The Linda McMahon scandal du jour is her previously undisclosed payment to a New Haven alderman, Darnell Goldson, to drum up support for her 2010 Senate candidacy in black churches and throughout the African-American community.
The good news out of all this is not that Goldson proved so bad at his job. It is how this anecdote further establishes that there is not a racist bone in either Linda’s body or that of her husband Vince McMahon, the potentate of World Wrestling Entertainment. It’s all just business to them.

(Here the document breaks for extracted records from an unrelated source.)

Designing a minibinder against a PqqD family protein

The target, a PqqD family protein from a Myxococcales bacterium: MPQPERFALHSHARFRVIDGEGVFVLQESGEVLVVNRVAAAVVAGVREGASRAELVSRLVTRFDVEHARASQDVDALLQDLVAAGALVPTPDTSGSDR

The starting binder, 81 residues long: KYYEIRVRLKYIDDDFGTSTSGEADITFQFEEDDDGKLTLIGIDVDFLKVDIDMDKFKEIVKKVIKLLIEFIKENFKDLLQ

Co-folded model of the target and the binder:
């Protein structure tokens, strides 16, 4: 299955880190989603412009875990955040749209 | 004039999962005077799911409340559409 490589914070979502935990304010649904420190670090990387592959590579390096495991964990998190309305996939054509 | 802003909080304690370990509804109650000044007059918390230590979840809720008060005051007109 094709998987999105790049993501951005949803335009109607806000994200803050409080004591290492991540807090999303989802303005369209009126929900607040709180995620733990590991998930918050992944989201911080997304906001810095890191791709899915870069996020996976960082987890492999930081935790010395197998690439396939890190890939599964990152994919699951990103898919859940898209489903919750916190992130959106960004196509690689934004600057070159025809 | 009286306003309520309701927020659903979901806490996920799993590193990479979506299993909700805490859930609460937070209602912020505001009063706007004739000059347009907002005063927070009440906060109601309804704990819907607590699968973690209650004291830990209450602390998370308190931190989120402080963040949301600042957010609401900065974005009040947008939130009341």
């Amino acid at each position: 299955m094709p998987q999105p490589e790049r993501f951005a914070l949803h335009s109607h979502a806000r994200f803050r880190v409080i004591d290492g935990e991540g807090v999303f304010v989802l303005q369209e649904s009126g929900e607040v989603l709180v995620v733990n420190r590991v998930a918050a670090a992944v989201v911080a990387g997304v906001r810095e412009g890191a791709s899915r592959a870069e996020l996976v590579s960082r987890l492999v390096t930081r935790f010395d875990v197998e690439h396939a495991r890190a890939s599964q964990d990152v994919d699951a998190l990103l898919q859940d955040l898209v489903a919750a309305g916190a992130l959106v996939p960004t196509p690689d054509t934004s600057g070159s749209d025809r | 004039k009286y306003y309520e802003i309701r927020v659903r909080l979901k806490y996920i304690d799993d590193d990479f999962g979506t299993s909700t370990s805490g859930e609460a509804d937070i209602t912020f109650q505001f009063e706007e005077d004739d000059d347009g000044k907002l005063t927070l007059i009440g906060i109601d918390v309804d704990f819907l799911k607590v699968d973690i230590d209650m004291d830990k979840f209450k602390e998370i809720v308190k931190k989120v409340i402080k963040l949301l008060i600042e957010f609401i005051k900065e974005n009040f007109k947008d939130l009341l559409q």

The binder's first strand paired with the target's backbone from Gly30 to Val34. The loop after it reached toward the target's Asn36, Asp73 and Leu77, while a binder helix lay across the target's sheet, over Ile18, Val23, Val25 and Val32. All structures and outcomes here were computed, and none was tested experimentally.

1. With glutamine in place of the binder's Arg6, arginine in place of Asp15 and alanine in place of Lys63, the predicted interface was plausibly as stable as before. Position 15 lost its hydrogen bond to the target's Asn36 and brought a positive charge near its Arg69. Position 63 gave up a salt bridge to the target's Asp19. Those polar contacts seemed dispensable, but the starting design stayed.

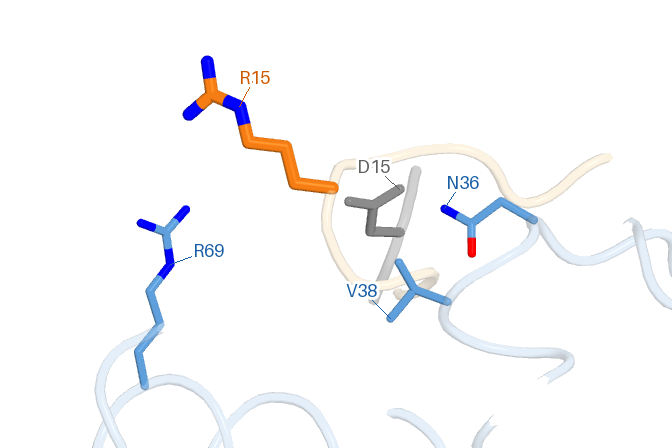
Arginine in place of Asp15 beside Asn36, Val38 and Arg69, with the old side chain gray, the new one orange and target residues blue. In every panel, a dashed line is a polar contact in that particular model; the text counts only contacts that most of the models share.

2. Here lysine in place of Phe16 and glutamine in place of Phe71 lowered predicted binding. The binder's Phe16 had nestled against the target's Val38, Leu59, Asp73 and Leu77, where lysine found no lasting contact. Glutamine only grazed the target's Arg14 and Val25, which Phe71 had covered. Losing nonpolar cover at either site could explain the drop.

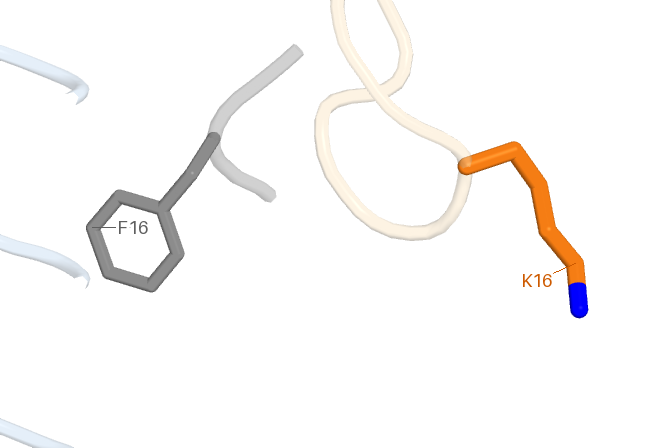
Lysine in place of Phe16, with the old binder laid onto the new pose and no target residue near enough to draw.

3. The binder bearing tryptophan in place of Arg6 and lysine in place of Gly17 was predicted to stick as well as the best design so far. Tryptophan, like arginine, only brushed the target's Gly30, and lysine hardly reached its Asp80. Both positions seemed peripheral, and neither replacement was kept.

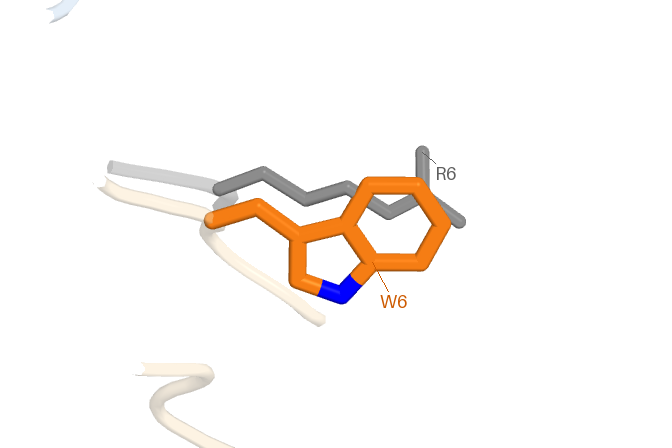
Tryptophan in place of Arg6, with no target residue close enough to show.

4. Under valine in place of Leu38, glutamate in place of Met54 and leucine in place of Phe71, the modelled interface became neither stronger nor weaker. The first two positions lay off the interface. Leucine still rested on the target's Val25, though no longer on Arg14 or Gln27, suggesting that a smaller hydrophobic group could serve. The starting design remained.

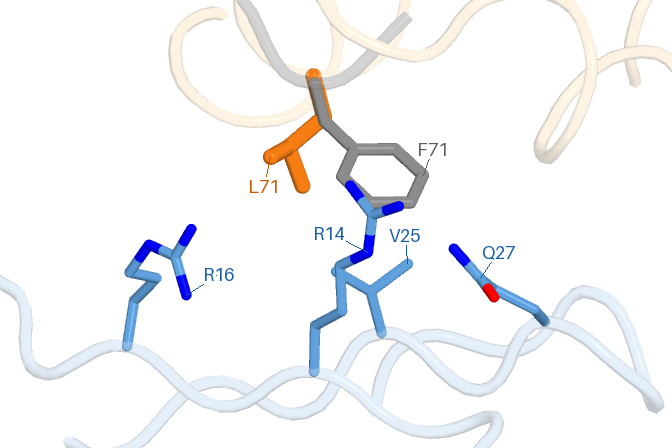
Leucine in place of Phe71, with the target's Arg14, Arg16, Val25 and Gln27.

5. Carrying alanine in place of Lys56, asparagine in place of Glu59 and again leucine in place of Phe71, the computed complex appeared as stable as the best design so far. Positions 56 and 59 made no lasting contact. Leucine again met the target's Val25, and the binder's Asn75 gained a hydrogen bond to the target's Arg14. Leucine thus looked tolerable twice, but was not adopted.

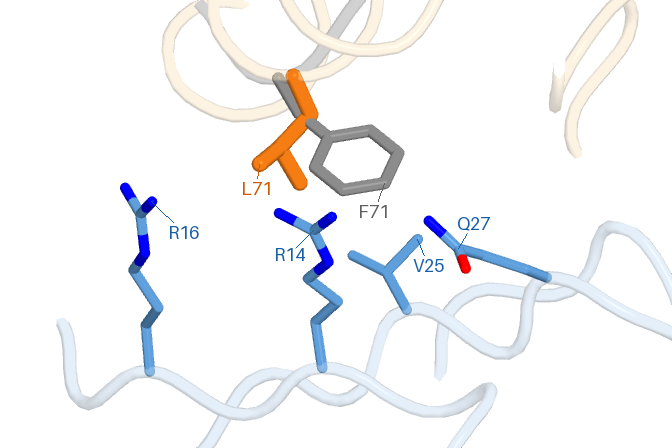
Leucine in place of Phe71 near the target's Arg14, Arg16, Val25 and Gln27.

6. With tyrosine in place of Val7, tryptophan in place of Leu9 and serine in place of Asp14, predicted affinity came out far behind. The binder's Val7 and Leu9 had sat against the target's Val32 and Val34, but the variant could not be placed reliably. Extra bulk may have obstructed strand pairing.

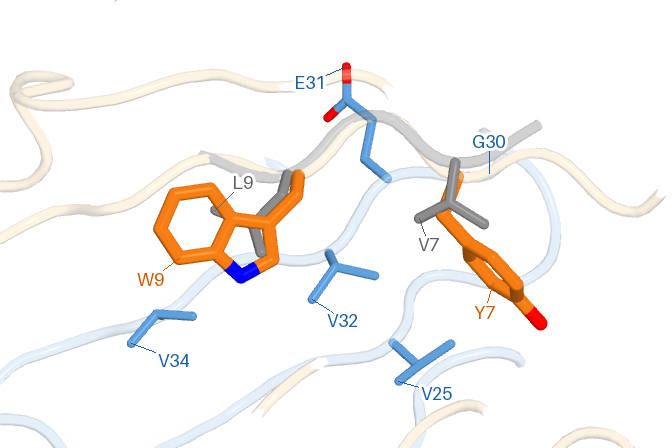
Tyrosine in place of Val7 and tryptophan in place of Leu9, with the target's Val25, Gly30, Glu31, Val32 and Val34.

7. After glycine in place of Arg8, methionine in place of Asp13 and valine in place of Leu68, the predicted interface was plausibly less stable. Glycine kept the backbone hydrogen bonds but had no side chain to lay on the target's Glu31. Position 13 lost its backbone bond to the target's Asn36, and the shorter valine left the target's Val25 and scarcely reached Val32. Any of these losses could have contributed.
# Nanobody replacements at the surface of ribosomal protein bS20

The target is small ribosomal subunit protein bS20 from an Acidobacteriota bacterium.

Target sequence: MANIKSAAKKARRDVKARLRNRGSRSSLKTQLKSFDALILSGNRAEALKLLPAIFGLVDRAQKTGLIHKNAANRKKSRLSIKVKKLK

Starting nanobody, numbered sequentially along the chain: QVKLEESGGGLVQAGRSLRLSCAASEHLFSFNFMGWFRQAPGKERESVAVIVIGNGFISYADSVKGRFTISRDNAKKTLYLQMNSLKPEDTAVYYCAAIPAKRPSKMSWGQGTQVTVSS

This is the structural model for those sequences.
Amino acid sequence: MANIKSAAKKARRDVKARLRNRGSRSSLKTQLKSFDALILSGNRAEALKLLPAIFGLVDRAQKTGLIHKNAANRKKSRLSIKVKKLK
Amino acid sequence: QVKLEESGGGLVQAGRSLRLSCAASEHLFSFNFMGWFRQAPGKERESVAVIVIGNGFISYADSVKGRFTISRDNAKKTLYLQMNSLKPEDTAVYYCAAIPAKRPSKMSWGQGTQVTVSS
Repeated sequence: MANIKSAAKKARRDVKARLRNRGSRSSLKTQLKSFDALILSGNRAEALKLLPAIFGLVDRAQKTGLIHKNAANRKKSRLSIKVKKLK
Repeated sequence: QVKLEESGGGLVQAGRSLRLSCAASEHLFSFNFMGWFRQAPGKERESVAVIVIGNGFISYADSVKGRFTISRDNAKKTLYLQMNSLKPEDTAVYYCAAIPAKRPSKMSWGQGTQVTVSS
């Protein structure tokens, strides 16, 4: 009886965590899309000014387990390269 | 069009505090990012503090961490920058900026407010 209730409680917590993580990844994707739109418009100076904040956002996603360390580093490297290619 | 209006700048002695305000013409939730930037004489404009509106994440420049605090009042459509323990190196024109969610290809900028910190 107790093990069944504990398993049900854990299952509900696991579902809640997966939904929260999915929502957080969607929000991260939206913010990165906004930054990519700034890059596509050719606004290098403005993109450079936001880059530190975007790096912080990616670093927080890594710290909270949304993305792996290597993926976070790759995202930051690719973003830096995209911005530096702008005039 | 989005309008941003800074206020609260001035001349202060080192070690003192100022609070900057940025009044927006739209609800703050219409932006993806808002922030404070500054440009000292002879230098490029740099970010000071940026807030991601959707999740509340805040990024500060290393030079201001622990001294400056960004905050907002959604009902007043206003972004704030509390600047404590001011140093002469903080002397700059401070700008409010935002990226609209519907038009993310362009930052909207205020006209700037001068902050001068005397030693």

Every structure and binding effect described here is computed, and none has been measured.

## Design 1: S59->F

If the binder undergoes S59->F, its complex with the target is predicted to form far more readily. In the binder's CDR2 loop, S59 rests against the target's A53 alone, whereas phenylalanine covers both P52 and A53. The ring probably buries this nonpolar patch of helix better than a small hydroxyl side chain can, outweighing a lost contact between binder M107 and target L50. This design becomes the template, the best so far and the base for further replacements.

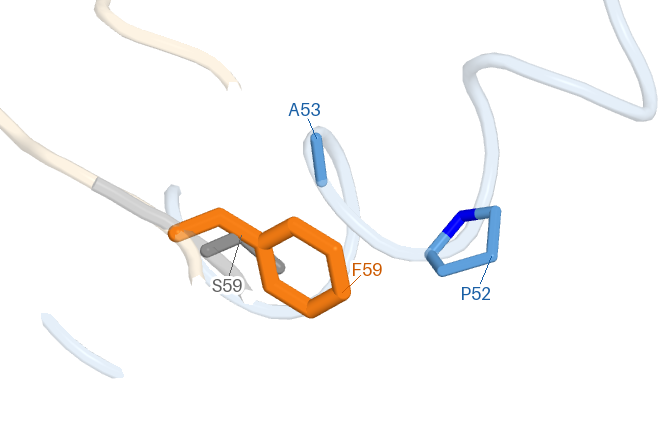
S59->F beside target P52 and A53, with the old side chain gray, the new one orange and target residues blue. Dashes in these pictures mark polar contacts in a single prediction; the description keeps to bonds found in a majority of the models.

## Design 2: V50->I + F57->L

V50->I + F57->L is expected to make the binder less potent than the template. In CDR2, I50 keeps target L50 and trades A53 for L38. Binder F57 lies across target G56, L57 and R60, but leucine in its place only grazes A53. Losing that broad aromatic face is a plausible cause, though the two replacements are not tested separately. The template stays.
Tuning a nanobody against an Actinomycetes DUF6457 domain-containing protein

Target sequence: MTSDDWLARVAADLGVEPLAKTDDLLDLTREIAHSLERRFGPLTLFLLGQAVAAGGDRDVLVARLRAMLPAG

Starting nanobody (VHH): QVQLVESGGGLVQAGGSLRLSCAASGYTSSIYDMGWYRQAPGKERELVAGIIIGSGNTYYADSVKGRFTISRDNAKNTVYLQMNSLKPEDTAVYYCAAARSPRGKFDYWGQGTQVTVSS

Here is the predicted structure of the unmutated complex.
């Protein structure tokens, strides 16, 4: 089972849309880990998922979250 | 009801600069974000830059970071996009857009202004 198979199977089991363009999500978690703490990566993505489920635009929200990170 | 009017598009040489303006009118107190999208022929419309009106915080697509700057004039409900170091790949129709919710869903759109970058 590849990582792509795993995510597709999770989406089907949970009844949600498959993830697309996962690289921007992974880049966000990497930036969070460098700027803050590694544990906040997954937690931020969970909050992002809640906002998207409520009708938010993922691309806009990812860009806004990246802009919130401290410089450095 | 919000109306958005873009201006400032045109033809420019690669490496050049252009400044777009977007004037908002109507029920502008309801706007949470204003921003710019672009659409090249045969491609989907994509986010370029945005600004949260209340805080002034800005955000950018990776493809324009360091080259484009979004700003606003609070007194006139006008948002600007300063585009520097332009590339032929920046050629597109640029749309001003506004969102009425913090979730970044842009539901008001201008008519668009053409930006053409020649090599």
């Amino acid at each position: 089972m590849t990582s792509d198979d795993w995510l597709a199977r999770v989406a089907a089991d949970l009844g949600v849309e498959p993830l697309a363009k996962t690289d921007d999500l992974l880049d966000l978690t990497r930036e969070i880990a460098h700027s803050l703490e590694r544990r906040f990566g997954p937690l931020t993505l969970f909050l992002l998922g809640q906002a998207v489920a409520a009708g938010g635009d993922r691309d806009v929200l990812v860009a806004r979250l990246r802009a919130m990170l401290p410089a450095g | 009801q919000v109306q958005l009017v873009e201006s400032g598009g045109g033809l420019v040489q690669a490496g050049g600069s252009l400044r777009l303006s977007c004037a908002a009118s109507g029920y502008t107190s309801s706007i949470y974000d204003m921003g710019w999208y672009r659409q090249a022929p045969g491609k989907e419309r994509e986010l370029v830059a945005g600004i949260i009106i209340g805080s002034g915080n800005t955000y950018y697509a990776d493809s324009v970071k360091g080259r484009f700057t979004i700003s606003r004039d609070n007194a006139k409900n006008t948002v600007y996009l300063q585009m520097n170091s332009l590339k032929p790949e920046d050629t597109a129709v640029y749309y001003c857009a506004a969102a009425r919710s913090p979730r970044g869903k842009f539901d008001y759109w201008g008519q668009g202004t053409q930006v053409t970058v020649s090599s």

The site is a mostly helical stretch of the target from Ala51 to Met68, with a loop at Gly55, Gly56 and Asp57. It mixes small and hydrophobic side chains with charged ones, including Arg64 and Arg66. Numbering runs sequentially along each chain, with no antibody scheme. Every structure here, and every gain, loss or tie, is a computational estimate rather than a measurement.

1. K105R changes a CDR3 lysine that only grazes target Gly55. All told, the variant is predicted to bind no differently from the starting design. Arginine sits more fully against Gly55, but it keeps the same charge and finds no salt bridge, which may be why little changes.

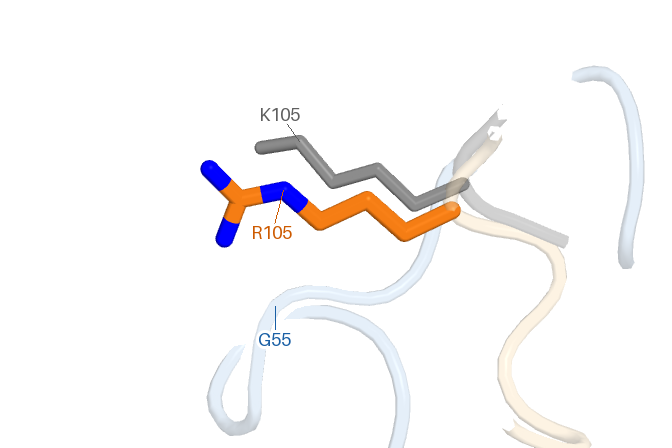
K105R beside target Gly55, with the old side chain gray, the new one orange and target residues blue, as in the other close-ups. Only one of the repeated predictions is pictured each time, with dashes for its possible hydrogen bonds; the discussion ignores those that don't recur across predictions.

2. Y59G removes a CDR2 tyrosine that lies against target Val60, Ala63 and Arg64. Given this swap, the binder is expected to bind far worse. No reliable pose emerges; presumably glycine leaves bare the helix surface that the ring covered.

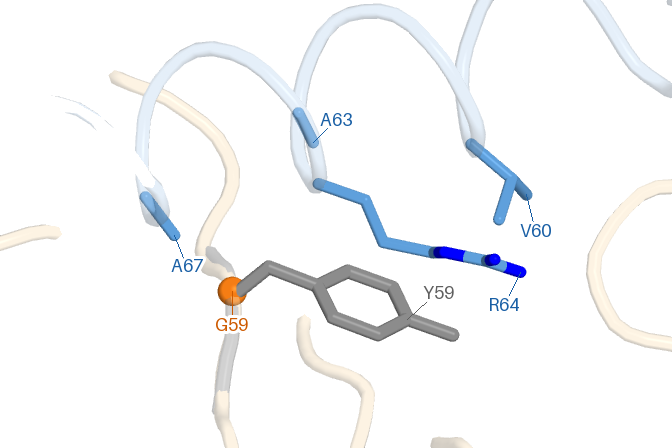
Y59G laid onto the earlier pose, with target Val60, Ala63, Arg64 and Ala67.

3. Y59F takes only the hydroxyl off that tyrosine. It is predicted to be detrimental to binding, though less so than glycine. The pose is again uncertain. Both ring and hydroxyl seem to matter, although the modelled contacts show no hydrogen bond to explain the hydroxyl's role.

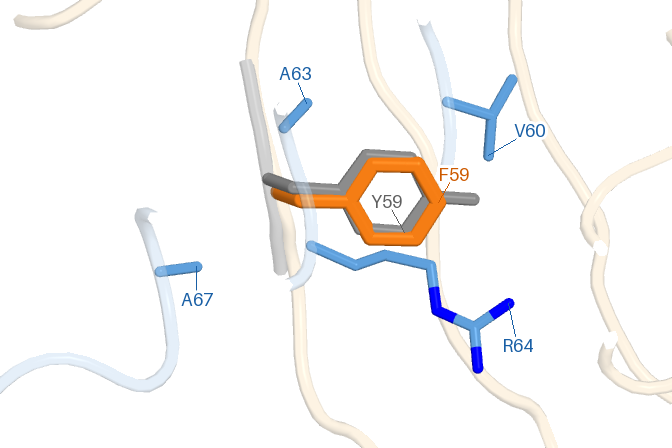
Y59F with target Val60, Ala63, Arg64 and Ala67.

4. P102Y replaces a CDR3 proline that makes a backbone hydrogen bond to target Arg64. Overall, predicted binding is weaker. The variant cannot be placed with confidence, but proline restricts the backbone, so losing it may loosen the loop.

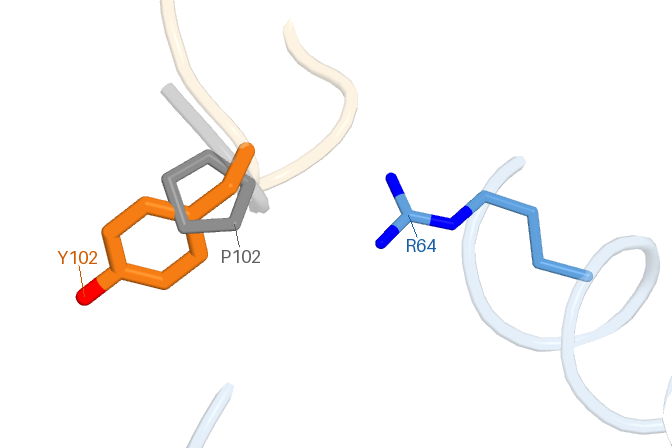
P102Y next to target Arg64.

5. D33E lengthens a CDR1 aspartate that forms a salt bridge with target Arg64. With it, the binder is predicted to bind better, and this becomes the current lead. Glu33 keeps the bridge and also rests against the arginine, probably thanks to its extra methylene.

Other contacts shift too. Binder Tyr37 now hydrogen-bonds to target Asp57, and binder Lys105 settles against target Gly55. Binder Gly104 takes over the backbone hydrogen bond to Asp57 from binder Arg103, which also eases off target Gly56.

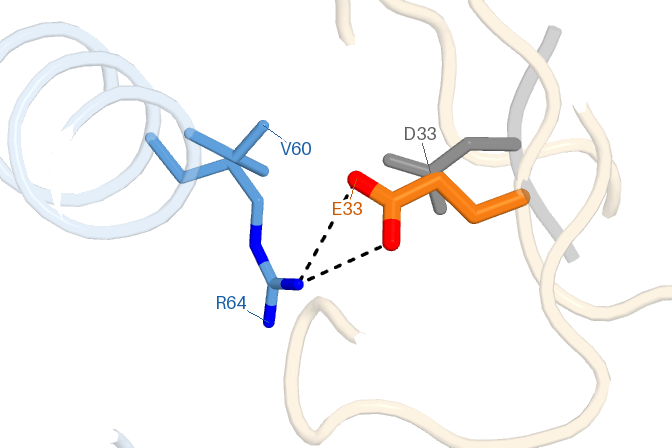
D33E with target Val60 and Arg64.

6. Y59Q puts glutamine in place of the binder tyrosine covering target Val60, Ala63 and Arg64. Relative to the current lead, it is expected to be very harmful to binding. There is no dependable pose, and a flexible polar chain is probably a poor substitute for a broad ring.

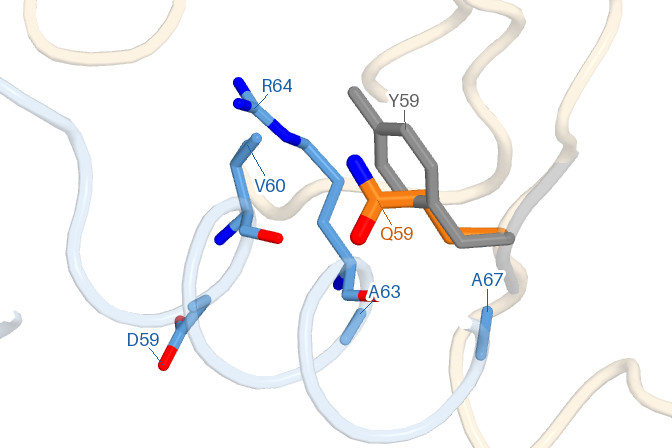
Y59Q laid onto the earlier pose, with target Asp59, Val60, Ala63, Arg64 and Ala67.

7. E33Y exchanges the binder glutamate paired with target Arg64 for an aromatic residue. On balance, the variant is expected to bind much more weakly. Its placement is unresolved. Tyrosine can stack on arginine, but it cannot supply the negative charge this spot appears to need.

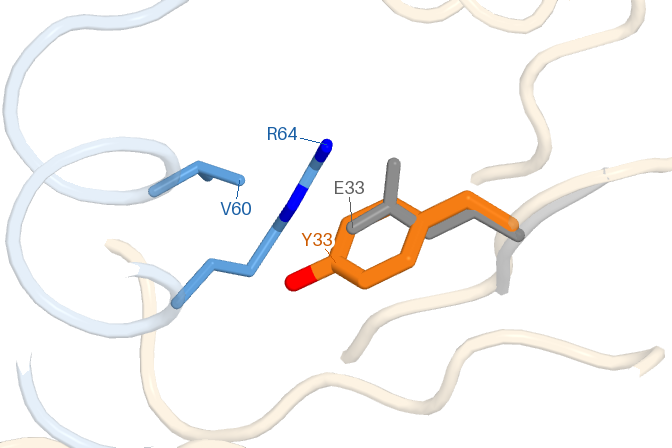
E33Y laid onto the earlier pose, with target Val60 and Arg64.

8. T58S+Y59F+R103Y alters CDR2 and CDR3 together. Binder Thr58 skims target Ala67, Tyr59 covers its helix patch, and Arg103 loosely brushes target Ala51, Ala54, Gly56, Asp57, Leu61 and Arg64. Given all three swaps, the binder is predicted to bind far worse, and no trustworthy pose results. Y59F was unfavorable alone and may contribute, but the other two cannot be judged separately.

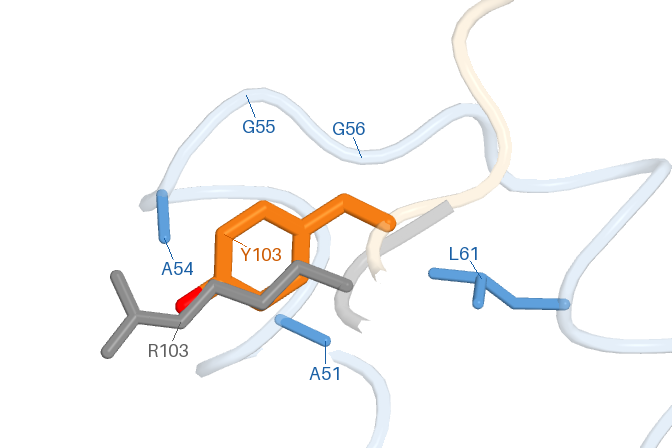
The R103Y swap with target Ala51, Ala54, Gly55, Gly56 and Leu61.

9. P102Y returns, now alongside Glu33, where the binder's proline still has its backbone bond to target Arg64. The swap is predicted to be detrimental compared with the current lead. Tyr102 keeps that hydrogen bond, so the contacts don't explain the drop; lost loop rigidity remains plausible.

They do not and never have had time to hate.
In my 2007 book Wrestling Babylon, I contrasted the racialist booking practices of the McMahons with those of my late uncle, Sam Muchnick, the most famous and influential pro wrestling promoter of the era before them. Sam promoted in post-Jim Crow St. Louis, when it was better to be segregationist and genteel than integrationist and exploitive. Sam treated the great crossover pro football-to-wrestling star, Ernie “The Cat” Ladd, with the utmost respect – but Sam also never wanted to risk the riot that a spot on the top of the card for Ladd might have invited.
Vince McMahon, as always, had a better idea. “Kimala,” the Ugandan Headhunter? “Slick,” the preacher? The ho’-assembling “Godfather”? Bring them on!
The same principle should be applied to the inevitable revival, in Linda McMahon’s 2012 campaign, of the debate over wrestling’s misogny. Let the word go forth, from Christiane Amanpour on down, that WWE’s job creation – excuse me, independent-contractor creation – machine is all about maximizing opportunity, by any means.
There’s a lesson in there somewhere about the soft bigotry of low expectations. But that’s a subject for another day.